In those lines, Krishna says to Arjuna that even without him, the enemy army is condemned to death. It is Krishna who possesses the power to destroy the world, and Arjuna merely fulfills his duty in the war. Oppenheimer, in this sense, is doing what must be done; he creates the weapon that others are also attempting to develop. It is his duty to make it, while it falls upon statesmen to determine when and how it should be used. Oppenheimer fulfills his duty to speak up and advise, which he does. The guilt he feels is a part of being human. Even in the most justified of wars, soldiers will experience guilt for the destruction of human life caused by their actions. Therefore, the usage of “Prometheus” in the title of Oppenheimer’s biography seems particularly apt. Prometheus was a Titan who stole fire from Zeus and bestowed it upon humans, granting them the means of survival and the ability to build civilization. As punishment, as poet Hesiod narrates, Zeus condemned Prometheus to be bound to a mountain in the Caucasus, where each day, an eagle would devour his liver, which would regrow during the night, ready to be consumed again the next day.

Like the book and the movie—both long, beautiful, and very much worth your time—I do not want to make a moral judgment. For both left me thinking about the virtue of doubt.

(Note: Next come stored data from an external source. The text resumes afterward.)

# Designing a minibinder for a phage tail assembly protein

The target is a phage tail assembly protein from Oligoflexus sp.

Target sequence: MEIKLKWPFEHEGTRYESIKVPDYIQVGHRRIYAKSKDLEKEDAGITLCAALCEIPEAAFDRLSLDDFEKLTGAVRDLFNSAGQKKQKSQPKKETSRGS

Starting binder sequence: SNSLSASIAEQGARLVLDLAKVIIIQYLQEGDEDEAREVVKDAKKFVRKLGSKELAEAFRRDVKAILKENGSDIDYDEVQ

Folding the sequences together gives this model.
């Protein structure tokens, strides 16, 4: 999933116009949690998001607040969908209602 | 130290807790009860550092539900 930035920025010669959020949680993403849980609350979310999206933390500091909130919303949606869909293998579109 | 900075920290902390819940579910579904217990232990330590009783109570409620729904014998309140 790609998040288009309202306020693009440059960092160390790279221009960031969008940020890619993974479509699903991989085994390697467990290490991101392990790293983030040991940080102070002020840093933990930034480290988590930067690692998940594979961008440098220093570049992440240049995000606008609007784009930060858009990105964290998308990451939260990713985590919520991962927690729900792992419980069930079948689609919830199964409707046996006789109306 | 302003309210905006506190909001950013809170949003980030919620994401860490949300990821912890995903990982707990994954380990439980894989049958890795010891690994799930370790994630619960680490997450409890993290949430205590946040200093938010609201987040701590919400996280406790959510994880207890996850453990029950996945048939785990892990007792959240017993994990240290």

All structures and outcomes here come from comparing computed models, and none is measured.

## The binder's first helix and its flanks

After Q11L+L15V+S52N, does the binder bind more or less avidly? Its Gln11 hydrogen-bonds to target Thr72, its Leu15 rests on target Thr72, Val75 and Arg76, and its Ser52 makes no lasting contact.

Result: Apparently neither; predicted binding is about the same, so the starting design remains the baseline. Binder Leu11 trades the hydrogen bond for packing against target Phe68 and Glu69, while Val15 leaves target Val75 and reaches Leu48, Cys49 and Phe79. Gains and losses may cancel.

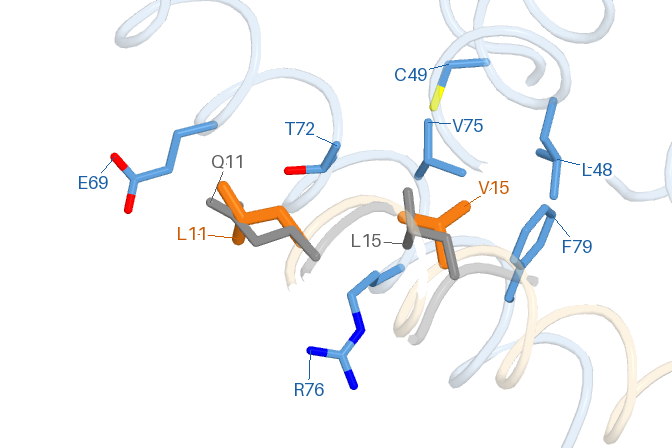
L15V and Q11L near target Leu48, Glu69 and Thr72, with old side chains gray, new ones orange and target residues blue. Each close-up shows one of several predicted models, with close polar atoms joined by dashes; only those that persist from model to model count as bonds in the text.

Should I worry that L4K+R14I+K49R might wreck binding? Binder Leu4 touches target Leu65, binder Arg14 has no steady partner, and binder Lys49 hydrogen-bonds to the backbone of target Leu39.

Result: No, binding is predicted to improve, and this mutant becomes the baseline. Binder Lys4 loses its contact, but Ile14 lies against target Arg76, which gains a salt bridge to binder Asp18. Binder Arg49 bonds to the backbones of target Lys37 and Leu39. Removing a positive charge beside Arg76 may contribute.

What has kept great powers from engaging in direct military confrontations for decades is the doubt that is caused by the massive destructive powers in their arsenals. 

The future world, one Charlie Chaplin feared as dominated by “machine men with machine minds and machine hearts” in the form of AI powered automatons making life and death decisions, is already here. The language of AI is binary and that of mathematics absolute, leaving no place for doubt or humanity. The destructiveness of human wars will be surpassed by the machines. Without an easy answer, there is much to be happy about living in a world where there cannot be one. As there isn’t for Oppenheimer.

This article reflects the views of the author, not of KabulNow.